[Stored items from a collection]
■ ■ ■ ■ ■ ■ ■

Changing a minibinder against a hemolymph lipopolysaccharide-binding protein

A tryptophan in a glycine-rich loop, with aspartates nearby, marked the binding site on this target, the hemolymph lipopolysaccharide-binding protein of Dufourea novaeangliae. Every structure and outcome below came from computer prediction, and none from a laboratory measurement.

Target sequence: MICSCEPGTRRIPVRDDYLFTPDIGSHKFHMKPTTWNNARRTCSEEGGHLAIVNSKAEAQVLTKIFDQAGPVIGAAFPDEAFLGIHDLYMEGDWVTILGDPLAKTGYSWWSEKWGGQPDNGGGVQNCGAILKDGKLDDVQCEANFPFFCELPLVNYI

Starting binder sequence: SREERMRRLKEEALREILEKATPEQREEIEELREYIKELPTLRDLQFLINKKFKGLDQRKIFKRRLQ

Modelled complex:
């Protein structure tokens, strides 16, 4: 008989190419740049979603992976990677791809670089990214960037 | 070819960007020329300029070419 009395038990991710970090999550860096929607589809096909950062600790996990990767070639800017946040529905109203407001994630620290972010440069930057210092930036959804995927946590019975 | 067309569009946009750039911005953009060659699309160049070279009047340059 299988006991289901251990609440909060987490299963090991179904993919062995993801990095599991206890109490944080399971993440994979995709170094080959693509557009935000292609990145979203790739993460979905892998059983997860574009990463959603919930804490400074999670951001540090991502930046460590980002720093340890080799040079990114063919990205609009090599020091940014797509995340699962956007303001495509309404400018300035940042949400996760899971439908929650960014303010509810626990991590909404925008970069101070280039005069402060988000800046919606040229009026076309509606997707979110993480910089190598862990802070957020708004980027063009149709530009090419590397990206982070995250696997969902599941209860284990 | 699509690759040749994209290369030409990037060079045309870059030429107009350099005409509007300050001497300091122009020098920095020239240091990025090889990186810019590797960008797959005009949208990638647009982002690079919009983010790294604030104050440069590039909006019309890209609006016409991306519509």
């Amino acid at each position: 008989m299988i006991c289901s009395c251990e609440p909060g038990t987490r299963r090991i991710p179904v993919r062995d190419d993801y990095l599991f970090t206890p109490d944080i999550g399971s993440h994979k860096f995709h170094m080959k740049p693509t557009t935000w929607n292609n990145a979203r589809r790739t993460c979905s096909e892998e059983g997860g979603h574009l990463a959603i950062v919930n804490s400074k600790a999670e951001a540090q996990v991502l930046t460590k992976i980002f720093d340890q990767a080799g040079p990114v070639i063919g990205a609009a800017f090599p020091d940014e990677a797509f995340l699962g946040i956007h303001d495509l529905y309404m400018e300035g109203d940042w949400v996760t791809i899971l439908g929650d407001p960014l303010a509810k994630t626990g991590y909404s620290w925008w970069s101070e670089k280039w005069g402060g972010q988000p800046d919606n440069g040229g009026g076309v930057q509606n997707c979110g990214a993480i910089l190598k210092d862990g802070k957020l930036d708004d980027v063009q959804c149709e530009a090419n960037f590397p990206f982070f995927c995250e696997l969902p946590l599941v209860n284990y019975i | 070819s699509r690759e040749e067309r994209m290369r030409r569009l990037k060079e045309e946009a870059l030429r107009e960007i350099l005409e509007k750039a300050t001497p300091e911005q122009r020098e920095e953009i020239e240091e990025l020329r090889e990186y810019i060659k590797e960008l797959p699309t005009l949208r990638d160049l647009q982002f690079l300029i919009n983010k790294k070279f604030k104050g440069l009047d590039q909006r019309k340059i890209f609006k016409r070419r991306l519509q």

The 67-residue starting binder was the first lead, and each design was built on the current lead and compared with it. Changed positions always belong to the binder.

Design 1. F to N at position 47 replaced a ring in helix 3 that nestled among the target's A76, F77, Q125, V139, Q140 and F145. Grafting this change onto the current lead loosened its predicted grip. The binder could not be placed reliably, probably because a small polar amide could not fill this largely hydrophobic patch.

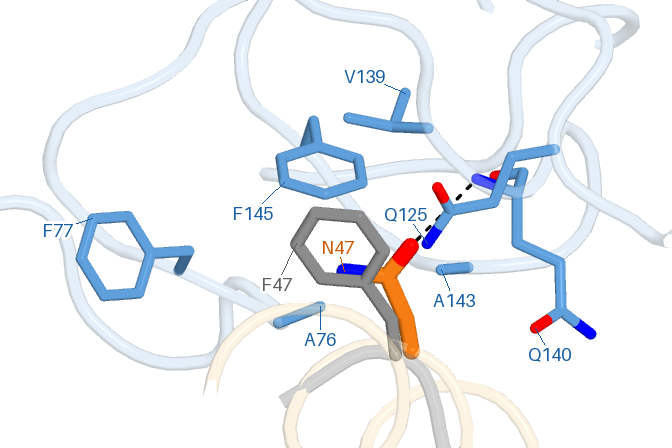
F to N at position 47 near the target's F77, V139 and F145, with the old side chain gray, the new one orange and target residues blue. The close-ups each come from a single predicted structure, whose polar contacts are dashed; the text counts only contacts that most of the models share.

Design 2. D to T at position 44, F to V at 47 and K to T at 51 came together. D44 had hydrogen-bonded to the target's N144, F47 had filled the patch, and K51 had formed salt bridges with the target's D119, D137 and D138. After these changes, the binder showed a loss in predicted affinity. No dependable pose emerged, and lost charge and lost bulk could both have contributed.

■ ■ ■ ■ ■ ■ ■

• PROBLEM STATEMENT: Where a line of the data above includes "binding", copy that line.

• WORKED SOLUTION:
Changing a minibinder against a hemolymph lipopolysaccharide-binding protein
A tryptophan in a glycine-rich loop, with aspartates nearby, marked the binding site on this target, the hemolymph lipopolysaccharide-binding protein of Dufourea novaeangliae. Every structure and outcome below came from computer prediction, and none from a laboratory measurement.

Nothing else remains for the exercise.